** Data to examine follows **

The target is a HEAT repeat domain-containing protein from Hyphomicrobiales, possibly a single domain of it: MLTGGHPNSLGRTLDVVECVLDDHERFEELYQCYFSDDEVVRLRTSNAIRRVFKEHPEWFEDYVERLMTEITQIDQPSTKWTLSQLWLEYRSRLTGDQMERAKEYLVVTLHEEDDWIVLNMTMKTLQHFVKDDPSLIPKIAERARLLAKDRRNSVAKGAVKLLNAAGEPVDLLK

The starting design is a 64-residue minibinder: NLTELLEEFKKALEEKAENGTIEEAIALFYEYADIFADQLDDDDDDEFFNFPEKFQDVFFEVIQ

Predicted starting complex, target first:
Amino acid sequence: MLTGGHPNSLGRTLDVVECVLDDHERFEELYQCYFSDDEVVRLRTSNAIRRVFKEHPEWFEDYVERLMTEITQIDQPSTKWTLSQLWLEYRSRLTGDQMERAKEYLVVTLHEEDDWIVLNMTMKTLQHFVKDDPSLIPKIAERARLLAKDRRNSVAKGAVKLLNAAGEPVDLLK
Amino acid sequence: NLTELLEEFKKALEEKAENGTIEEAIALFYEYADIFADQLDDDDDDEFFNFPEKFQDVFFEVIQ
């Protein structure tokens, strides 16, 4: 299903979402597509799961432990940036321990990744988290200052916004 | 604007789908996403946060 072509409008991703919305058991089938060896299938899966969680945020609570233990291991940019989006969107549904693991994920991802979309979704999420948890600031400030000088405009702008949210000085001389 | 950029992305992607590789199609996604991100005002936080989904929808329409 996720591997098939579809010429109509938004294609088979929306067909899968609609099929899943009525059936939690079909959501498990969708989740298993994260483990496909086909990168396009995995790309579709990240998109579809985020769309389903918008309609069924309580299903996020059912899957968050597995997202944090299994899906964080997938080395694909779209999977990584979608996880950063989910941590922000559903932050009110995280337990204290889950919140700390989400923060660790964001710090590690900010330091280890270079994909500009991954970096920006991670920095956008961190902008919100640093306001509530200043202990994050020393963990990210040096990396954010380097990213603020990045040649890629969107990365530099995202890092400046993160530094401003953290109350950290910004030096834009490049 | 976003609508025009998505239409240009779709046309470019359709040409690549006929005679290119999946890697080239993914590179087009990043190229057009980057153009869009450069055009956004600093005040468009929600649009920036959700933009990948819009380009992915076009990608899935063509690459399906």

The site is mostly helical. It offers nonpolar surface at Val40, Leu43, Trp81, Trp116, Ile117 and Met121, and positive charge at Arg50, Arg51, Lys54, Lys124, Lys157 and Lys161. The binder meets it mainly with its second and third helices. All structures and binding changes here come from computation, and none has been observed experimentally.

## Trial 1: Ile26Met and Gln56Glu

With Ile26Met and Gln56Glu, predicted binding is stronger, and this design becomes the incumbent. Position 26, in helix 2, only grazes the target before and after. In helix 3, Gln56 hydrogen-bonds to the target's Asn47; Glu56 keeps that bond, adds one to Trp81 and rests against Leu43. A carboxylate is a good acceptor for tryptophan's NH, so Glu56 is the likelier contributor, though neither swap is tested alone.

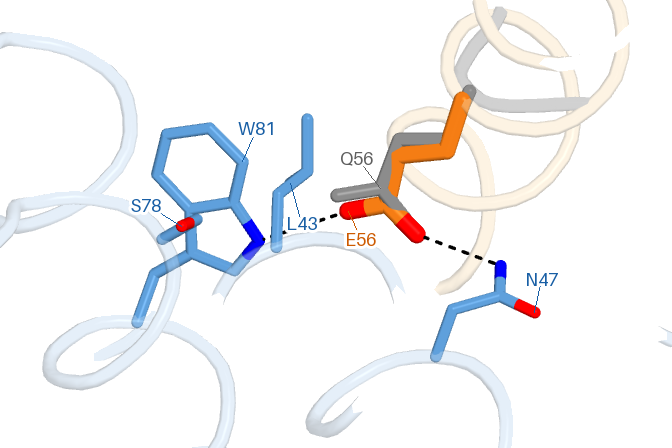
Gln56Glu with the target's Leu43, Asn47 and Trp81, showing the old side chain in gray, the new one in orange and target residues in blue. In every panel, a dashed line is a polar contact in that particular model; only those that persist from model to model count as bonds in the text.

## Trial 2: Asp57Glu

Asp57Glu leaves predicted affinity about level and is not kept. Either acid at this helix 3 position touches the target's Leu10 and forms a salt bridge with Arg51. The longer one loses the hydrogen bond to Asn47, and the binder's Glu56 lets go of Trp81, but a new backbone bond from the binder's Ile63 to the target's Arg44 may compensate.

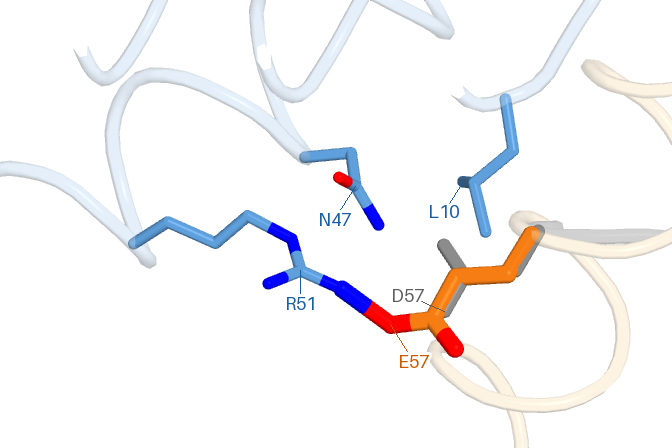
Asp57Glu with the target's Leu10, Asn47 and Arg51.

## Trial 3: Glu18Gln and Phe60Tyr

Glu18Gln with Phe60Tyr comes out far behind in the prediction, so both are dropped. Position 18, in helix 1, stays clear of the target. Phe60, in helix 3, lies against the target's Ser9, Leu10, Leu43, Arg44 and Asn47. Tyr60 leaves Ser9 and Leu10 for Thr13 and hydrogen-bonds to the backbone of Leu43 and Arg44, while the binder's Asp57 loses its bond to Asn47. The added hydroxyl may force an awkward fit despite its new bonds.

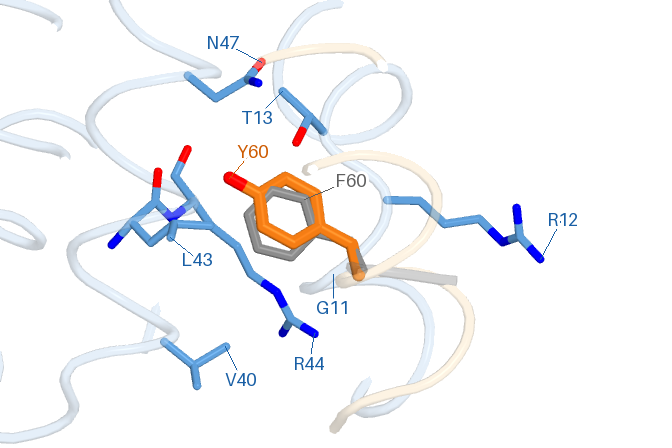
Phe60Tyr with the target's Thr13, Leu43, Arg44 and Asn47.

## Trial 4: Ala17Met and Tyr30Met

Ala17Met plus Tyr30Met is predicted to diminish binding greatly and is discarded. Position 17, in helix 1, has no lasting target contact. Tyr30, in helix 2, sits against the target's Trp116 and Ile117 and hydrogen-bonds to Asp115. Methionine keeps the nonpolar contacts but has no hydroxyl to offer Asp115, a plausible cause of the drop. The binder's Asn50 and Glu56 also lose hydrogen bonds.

** End of Data to examine **

**Your goal**. Reproduce the listing above from the line that holds "## Trial 1: Ile26Met and Gln56Glu" through the line that holds "## Trial 4: Ala17Met and Tyr30Met", both included, with the pictures left out.

**Answer space**.
## Trial 1: Ile26Met and Gln56Glu

With Ile26Met and Gln56Glu, predicted binding is stronger, and this design becomes the incumbent. Position 26, in helix 2, only grazes the target before and after. In helix 3, Gln56 hydrogen-bonds to the target's Asn47; Glu56 keeps that bond, adds one to Trp81 and rests against Leu43. A carboxylate is a good acceptor for tryptophan's NH, so Glu56 is the likelier contributor, though neither swap is tested alone.

Gln56Glu with the target's Leu43, Asn47 and Trp81, showing the old side chain in gray, the new one in orange and target residues in blue. In every panel, a dashed line is a polar contact in that particular model; only those that persist from model to model count as bonds in the text.

## Trial 2: Asp57Glu

Asp57Glu leaves predicted affinity about level and is not kept. Either acid at this helix 3 position touches the target's Leu10 and forms a salt bridge with Arg51. The longer one loses the hydrogen bond to Asn47, and the binder's Glu56 lets go of Trp81, but a new backbone bond from the binder's Ile63 to the target's Arg44 may compensate.

Asp57Glu with the target's Leu10, Asn47 and Arg51.

## Trial 3: Glu18Gln and Phe60Tyr

Glu18Gln with Phe60Tyr comes out far behind in the prediction, so both are dropped. Position 18, in helix 1, stays clear of the target. Phe60, in helix 3, lies against the target's Ser9, Leu10, Leu43, Arg44 and Asn47. Tyr60 leaves Ser9 and Leu10 for Thr13 and hydrogen-bonds to the backbone of Leu43 and Arg44, while the binder's Asp57 loses its bond to Asn47. The added hydroxyl may force an awkward fit despite its new bonds.

Phe60Tyr with the target's Thr13, Leu43, Arg44 and Asn47.

## Trial 4: Ala17Met and Tyr30Met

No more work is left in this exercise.